*Exercise*
From the entries below, print exactly the span beginning with the line holding "2. Q: How do" and ending with the line holding "Q: Here are", endpoints included, and skip any pictures.
(Provided data Opens)
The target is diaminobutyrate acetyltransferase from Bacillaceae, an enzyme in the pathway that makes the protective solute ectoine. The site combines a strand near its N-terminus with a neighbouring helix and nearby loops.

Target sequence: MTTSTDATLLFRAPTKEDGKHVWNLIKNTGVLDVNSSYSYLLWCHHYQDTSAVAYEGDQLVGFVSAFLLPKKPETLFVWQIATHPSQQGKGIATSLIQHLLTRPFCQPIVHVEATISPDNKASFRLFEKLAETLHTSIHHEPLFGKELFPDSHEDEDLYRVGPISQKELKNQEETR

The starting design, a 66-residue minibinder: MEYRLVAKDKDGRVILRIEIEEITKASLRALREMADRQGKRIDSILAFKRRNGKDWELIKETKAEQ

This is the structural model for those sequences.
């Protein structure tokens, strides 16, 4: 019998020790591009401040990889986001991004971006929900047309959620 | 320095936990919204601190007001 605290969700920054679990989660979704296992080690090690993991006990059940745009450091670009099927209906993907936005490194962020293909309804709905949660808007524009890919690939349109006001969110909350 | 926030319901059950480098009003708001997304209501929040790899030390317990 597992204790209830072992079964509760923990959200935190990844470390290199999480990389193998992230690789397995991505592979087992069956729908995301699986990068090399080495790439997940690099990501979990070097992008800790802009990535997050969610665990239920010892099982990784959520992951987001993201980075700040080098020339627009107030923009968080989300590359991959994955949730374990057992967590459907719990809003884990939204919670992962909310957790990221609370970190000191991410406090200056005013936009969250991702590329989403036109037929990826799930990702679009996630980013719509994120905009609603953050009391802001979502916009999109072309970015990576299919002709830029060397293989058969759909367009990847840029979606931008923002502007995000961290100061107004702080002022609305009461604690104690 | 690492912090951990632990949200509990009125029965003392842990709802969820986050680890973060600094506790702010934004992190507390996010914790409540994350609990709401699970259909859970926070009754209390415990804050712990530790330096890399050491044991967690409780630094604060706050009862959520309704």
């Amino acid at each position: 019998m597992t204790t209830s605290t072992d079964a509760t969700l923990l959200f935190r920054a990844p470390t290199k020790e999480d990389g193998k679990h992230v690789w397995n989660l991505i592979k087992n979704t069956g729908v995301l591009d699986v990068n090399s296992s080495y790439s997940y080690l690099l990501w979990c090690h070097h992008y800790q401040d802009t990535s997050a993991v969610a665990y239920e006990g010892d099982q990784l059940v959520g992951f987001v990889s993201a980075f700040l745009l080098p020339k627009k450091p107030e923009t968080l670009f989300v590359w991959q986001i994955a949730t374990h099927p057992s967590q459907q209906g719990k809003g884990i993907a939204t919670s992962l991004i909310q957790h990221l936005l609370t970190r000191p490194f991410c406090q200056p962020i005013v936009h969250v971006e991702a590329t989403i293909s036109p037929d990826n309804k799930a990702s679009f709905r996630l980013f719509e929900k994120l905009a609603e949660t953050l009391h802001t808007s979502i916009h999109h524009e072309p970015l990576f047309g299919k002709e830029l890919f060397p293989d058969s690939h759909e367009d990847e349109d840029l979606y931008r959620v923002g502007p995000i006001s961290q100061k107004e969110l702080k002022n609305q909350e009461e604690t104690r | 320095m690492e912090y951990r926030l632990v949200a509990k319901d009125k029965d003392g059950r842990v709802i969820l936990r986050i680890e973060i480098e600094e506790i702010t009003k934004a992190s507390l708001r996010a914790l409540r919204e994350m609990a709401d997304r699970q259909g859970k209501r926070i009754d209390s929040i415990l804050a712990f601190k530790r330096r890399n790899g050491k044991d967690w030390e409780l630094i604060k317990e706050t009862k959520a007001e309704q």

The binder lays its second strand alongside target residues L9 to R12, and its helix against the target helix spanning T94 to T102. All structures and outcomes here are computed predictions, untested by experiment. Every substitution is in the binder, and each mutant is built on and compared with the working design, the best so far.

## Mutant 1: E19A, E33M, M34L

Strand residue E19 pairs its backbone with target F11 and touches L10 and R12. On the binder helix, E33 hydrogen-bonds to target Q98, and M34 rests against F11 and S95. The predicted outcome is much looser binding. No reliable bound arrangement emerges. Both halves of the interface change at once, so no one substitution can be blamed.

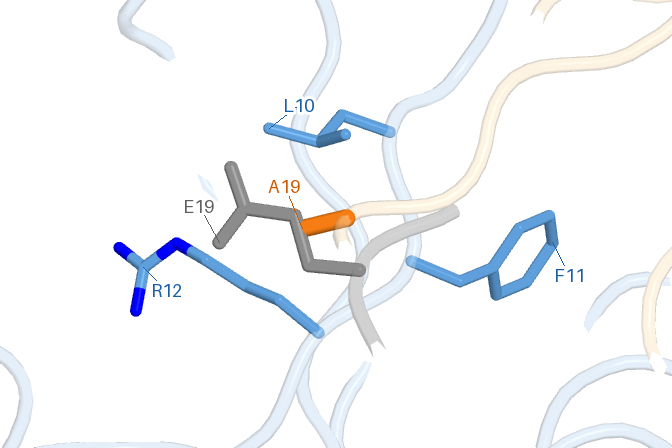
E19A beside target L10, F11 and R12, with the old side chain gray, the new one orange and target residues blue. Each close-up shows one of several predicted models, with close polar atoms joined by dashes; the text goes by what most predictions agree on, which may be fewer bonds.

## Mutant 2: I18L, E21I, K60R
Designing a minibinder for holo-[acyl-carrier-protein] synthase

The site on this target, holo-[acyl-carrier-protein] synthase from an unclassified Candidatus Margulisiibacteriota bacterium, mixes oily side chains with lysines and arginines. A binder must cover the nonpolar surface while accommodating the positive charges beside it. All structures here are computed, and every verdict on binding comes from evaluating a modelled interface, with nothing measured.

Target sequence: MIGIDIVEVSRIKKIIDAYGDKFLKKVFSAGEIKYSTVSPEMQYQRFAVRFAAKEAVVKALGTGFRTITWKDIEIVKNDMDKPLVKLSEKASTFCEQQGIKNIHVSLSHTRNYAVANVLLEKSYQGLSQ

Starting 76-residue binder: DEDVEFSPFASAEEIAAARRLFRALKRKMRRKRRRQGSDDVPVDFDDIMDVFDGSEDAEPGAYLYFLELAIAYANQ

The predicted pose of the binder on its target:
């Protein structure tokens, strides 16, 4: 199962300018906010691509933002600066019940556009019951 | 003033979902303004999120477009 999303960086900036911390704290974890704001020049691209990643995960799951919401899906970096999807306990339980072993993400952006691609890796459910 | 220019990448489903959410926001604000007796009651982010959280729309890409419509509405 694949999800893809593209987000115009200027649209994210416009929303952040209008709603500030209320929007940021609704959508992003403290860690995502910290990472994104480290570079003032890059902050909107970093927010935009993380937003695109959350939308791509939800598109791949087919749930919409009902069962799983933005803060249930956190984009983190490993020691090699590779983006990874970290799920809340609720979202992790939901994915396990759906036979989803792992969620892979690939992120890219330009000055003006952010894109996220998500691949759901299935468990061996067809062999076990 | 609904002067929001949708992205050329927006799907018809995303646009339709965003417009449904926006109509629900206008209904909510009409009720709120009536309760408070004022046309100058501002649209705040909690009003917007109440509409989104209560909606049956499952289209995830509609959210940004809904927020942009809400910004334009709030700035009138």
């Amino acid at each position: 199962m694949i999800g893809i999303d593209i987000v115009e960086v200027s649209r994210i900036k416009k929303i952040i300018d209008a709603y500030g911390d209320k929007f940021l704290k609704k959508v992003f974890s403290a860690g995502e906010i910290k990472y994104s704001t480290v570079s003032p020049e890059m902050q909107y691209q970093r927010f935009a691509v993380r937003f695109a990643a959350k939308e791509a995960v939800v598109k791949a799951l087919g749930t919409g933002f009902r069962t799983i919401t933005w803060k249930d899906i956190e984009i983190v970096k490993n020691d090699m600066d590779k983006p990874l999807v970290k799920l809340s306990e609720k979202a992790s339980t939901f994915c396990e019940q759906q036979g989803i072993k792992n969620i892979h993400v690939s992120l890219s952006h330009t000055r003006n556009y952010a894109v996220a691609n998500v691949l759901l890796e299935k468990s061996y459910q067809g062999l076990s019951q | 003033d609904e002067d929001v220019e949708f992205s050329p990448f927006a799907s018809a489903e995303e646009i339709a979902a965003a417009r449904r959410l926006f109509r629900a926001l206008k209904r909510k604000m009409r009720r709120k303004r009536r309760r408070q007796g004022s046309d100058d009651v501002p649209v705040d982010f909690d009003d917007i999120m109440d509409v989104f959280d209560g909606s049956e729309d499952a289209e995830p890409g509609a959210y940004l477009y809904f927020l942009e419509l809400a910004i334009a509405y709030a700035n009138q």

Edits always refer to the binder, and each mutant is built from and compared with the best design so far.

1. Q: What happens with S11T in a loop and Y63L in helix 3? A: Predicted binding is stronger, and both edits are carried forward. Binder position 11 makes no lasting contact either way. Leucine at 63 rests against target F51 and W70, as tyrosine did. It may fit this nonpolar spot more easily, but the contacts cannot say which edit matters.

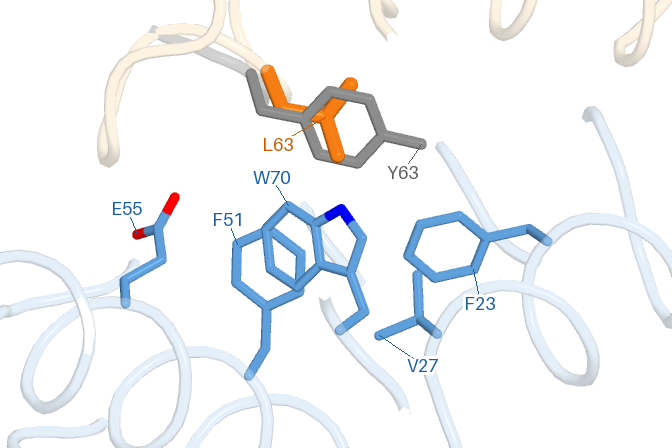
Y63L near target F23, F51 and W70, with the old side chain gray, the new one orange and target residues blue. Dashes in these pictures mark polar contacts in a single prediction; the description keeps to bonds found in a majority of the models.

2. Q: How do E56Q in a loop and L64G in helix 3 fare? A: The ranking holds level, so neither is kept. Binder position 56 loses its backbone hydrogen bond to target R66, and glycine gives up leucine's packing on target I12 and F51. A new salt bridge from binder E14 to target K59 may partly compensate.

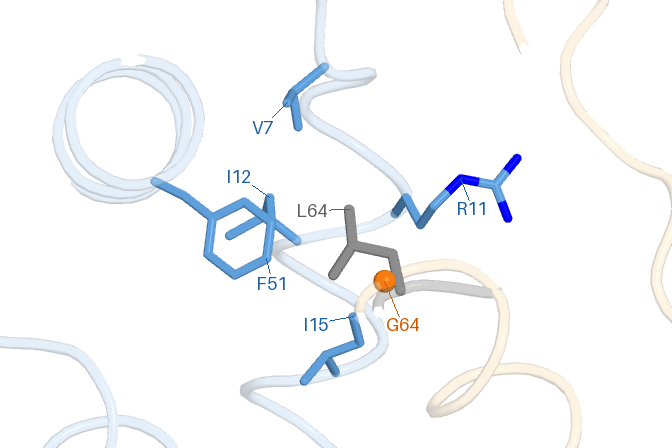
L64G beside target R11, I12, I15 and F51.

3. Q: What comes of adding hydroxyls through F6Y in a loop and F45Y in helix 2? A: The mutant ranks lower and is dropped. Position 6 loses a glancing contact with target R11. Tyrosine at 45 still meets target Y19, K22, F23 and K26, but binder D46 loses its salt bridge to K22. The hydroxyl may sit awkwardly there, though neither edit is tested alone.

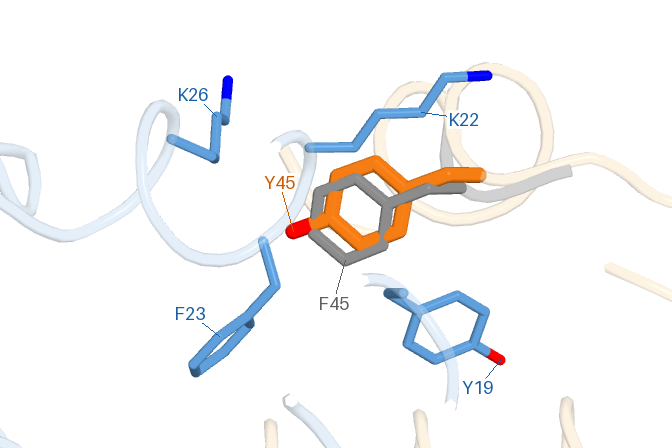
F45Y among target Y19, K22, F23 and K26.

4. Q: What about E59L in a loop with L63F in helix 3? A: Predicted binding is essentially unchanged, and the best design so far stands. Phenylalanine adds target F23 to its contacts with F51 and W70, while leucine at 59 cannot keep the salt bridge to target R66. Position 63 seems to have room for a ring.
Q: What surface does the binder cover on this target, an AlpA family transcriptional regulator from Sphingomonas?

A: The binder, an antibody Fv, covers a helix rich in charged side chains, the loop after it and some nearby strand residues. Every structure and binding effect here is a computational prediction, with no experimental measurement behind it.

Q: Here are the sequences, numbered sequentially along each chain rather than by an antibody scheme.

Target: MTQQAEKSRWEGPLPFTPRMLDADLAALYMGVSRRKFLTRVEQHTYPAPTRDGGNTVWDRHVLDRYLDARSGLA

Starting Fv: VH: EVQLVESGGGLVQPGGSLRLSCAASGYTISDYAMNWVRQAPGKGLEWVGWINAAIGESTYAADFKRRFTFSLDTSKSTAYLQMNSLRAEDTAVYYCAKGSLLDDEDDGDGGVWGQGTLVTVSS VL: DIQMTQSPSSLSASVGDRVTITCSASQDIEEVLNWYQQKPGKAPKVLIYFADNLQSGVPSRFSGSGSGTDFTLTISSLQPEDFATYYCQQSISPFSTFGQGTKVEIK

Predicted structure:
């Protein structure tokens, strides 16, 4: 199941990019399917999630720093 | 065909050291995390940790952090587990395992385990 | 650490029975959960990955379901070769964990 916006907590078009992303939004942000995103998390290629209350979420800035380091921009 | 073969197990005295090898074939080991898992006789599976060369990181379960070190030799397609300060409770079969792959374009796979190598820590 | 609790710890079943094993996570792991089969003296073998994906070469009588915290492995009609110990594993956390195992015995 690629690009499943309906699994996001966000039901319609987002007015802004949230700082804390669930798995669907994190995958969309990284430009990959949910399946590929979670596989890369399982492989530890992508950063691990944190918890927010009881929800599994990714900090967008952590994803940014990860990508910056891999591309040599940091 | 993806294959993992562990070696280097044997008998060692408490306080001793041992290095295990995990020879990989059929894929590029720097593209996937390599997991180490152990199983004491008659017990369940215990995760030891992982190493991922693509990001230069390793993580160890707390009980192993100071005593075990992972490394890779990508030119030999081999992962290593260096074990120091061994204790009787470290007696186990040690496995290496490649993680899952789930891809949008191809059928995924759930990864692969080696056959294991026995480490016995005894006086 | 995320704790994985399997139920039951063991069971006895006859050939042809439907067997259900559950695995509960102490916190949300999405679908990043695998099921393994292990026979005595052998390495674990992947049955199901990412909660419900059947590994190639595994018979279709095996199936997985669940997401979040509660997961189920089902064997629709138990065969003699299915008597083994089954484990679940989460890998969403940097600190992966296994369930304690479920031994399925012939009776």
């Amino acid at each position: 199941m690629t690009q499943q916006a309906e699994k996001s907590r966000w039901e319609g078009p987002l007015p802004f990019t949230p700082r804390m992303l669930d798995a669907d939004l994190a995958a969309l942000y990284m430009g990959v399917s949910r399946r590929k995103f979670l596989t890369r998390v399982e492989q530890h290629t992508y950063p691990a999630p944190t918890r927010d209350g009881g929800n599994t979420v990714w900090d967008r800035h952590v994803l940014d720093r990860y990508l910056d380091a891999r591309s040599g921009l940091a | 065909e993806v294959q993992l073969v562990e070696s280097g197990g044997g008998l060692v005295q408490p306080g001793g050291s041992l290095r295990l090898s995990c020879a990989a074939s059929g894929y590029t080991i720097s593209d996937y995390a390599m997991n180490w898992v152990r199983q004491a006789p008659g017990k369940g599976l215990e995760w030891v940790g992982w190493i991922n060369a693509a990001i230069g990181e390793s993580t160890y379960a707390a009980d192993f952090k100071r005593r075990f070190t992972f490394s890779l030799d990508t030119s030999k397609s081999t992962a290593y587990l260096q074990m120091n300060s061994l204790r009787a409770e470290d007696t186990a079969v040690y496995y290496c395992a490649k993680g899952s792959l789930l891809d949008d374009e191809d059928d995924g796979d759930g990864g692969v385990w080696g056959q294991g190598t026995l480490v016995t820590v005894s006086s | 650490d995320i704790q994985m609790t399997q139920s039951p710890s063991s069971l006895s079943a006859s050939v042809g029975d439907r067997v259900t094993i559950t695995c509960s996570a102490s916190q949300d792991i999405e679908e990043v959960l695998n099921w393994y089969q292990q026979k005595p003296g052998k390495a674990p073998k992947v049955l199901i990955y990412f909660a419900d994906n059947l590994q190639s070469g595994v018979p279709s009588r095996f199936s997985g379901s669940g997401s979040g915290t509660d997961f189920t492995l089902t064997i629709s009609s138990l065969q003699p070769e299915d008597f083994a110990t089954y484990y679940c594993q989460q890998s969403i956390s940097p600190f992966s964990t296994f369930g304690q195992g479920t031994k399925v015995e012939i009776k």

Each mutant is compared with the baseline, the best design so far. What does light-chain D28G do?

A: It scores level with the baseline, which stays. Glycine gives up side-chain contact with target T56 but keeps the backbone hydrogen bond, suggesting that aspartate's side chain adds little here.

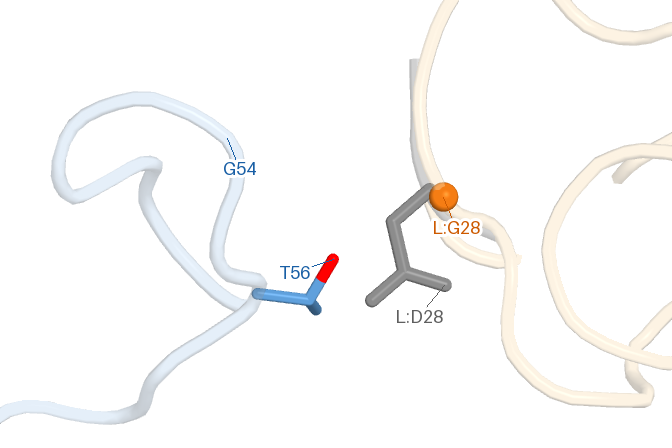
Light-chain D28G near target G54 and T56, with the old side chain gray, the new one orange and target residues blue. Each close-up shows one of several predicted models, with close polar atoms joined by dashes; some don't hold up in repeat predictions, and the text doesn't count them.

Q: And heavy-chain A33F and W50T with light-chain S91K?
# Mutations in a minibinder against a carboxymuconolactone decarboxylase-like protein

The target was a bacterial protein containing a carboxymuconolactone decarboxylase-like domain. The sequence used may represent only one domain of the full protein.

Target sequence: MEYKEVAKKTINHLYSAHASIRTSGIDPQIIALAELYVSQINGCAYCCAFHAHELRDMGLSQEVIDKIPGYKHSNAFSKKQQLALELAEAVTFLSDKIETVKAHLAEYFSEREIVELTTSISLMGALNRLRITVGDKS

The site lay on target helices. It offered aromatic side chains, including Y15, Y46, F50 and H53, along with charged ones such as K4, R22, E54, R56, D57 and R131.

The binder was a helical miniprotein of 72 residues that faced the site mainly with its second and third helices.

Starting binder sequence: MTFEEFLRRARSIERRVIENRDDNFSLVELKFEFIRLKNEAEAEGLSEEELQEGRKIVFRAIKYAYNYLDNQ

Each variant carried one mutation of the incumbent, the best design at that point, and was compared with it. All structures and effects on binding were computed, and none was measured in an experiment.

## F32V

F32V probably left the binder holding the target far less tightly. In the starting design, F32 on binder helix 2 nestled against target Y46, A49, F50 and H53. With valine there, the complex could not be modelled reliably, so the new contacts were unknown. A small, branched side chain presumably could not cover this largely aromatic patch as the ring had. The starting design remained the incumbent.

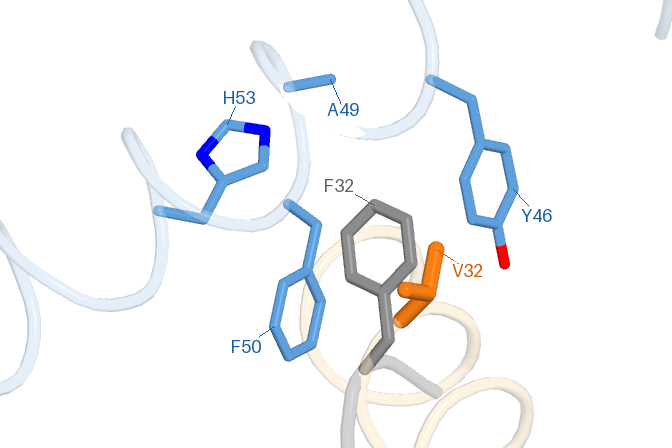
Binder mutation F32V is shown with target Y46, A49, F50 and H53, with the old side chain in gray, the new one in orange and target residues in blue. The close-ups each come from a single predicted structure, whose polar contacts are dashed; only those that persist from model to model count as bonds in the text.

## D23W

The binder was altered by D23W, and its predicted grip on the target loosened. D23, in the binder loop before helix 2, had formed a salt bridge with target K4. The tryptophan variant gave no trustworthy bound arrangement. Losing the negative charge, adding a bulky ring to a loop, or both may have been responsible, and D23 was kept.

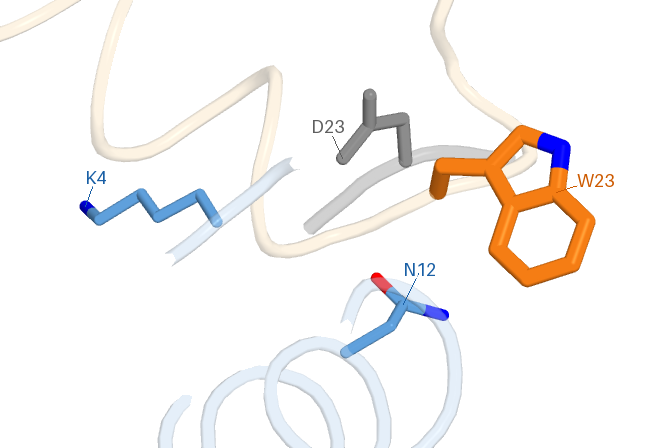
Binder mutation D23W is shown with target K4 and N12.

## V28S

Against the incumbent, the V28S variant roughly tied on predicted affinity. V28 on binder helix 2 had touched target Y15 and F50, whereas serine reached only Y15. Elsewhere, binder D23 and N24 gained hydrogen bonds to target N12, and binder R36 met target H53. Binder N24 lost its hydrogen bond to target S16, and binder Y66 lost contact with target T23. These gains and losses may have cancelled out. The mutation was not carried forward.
(Provided data Closes)
*Output*
2. Q: How do E56Q in a loop and L64G in helix 3 fare? A: The ranking holds level, so neither is kept. Binder position 56 loses its backbone hydrogen bond to target R66, and glycine gives up leucine's packing on target I12 and F51. A new salt bridge from binder E14 to target K59 may partly compensate.

L64G beside target R11, I12, I15 and F51.

3. Q: What comes of adding hydroxyls through F6Y in a loop and F45Y in helix 2? A: The mutant ranks lower and is dropped. Position 6 loses a glancing contact with target R11. Tyrosine at 45 still meets target Y19, K22, F23 and K26, but binder D46 loses its salt bridge to K22. The hydroxyl may sit awkwardly there, though neither edit is tested alone.

F45Y among target Y19, K22, F23 and K26.

4. Q: What about E59L in a loop with L63F in helix 3? A: Predicted binding is essentially unchanged, and the best design so far stands. Phenylalanine adds target F23 to its contacts with F51 and W70, while leucine at 59 cannot keep the salt bridge to target R66. Position 63 seems to have room for a ring.
Q: What surface does the binder cover on this target, an AlpA family transcriptional regulator from Sphingomonas?

A: The binder, an antibody Fv, covers a helix rich in charged side chains, the loop after it and some nearby strand residues. Every structure and binding effect here is a computational prediction, with no experimental measurement behind it.

Q: Here are the sequences, numbered sequentially along each chain rather than by an antibody scheme.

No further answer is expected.